🤖 AI Summary
Flow matching models suffer from low sampling efficiency in RL training—due to fixed batch sizes ignoring inter-prompt importance differences—and biased credit assignment—caused by reusing trajectory-level advantages across all timesteps. To address these, we propose dynamic grouping sampling and continuous-time-consistent step-level advantage estimation. Our key contributions are: (1) a variance-aware dynamic batch-size adaptation mechanism to improve importance sampling efficiency; and (2) step-level advantage computation grounded in continuous-flow dynamics, mitigating credit misallocation along the flow. The method integrates flow matching, GRPO-style policy optimization, adaptive importance sampling, and continuous-time advantage estimation. Experiments show reductions of 5.4%–56.3% in training steps and 5.2%–16.7% in wall-clock time. On text-to-image generation, our approach outperforms SD3.5-M by 4.6%–47.2% and Flow-GRPO by 1.7%–16.0% in sample quality metrics.
📝 Abstract
Recent progress in flow-based generative models and reinforcement learning (RL) has improved text-image alignment and visual quality. However, current RL training for flow models still has two main problems: (i) GRPO-style fixed per-prompt group sizes ignore variation in sampling importance across prompts, which leads to inefficient sampling and slower training; and (ii) trajectory-level advantages are reused as per-step estimates, which biases credit assignment along the flow. We propose SuperFlow, an RL training framework for flow-based models that adjusts group sizes with variance-aware sampling and computes step-level advantages in a way that is consistent with continuous-time flow dynamics.

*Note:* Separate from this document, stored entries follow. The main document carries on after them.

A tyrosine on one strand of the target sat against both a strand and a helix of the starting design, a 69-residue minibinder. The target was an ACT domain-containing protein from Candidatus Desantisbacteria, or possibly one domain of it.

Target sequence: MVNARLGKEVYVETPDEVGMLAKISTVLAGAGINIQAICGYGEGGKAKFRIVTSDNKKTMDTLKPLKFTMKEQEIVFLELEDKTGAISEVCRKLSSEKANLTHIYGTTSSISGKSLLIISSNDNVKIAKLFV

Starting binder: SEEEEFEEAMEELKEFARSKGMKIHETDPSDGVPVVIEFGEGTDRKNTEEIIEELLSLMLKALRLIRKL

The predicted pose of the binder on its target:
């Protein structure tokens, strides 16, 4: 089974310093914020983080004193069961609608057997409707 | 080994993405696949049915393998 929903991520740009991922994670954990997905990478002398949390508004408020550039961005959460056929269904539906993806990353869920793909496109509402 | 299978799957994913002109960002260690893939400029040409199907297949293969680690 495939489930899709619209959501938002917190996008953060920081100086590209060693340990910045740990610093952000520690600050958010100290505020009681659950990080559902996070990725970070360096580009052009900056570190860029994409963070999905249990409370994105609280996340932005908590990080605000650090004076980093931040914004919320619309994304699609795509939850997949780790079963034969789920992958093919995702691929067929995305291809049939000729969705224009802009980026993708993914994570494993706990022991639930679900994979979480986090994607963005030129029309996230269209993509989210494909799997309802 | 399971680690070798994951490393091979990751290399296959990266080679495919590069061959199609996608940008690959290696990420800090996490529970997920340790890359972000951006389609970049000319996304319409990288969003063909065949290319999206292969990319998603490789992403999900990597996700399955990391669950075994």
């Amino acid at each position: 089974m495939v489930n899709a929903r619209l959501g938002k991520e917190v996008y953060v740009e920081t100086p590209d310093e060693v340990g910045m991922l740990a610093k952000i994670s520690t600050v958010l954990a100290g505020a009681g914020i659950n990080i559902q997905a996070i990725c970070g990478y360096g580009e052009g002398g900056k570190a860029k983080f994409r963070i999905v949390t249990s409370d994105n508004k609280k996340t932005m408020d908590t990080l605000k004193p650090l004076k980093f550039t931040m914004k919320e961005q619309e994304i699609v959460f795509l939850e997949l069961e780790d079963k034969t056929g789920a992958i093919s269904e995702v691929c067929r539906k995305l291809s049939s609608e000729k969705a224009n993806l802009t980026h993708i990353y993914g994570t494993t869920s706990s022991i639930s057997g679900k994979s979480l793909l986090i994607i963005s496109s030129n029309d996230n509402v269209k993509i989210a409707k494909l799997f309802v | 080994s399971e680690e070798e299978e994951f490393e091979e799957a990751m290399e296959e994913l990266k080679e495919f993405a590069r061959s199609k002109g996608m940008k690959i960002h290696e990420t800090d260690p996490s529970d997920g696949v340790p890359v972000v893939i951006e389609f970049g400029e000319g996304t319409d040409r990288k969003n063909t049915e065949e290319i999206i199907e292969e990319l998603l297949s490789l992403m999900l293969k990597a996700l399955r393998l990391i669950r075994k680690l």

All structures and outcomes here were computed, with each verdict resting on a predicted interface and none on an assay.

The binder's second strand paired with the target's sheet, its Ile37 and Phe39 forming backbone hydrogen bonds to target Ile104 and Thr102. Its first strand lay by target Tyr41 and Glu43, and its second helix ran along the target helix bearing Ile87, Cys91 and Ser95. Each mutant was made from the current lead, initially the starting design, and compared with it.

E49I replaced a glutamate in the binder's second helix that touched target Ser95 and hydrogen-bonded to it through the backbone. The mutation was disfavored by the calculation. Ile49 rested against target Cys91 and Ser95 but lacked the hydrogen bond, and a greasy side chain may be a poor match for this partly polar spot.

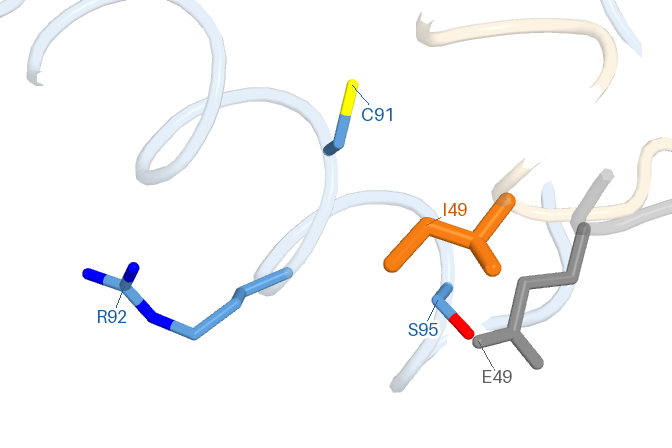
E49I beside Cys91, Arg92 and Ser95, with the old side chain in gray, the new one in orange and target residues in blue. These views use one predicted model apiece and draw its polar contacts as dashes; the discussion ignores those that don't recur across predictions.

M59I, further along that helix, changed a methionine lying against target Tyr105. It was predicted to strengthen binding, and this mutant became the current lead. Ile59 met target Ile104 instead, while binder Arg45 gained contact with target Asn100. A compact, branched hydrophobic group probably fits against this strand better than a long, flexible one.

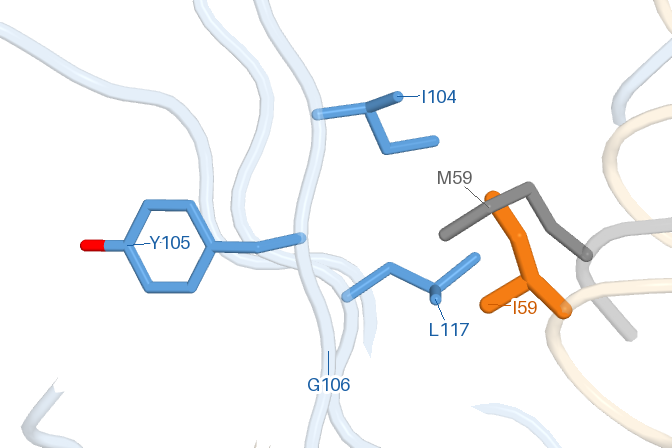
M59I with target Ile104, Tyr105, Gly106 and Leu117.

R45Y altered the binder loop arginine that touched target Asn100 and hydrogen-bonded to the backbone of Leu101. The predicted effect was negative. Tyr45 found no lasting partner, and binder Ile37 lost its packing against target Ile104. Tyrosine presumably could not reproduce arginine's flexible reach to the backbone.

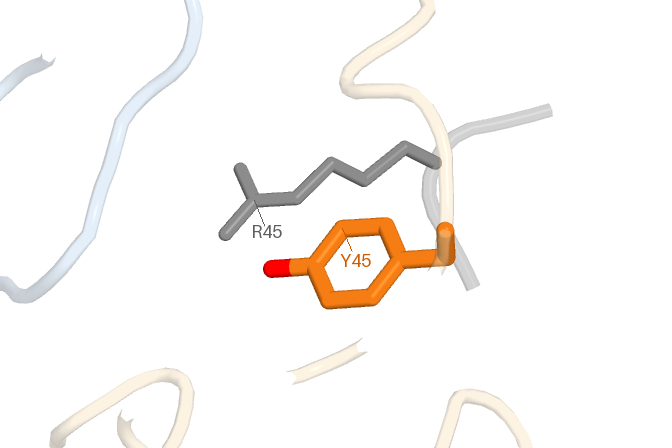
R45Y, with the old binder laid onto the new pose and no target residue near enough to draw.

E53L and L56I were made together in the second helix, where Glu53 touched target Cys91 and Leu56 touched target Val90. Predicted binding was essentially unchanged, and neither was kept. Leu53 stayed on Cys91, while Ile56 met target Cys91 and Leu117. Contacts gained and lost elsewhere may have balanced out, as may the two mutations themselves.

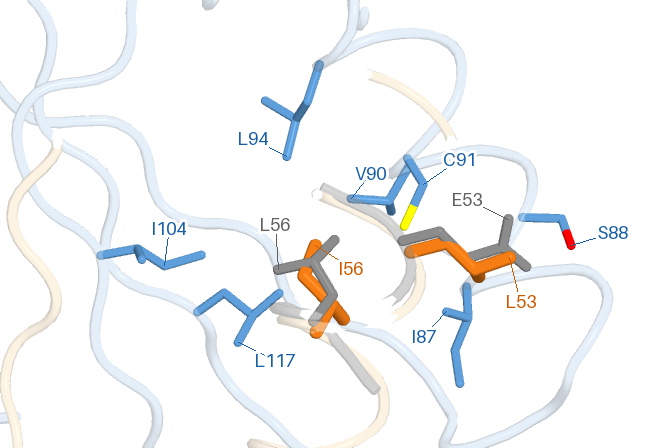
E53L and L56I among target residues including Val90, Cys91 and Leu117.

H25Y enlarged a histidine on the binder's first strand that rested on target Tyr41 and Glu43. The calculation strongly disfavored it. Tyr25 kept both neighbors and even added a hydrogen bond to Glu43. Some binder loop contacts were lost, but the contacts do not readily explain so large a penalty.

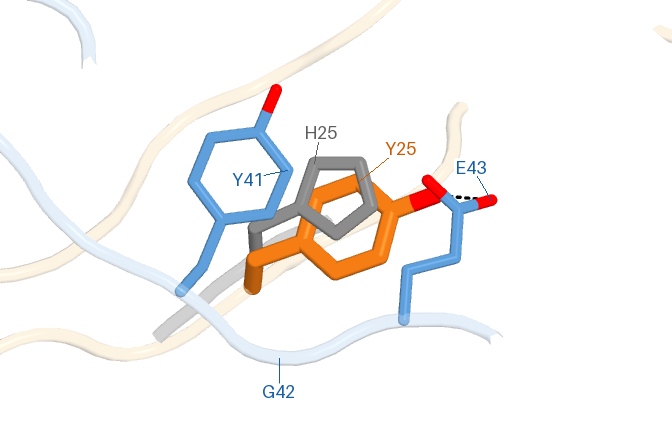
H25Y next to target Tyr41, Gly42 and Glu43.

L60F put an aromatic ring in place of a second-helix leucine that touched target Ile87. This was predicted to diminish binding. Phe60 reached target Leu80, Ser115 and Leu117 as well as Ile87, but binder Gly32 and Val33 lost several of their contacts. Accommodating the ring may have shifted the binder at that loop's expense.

Empirically, SuperFlow reaches promising performance while using only 5.4% to 56.3% of the original training steps and reduces training time by 5.2% to 16.7% without any architectural changes. On standard text-to-image (T2I) tasks, including text rendering, compositional image generation, and human preference alignment, SuperFlow improves over SD3.5-M by 4.6% to 47.2%, and over Flow-GRPO by 1.7% to 16.0%.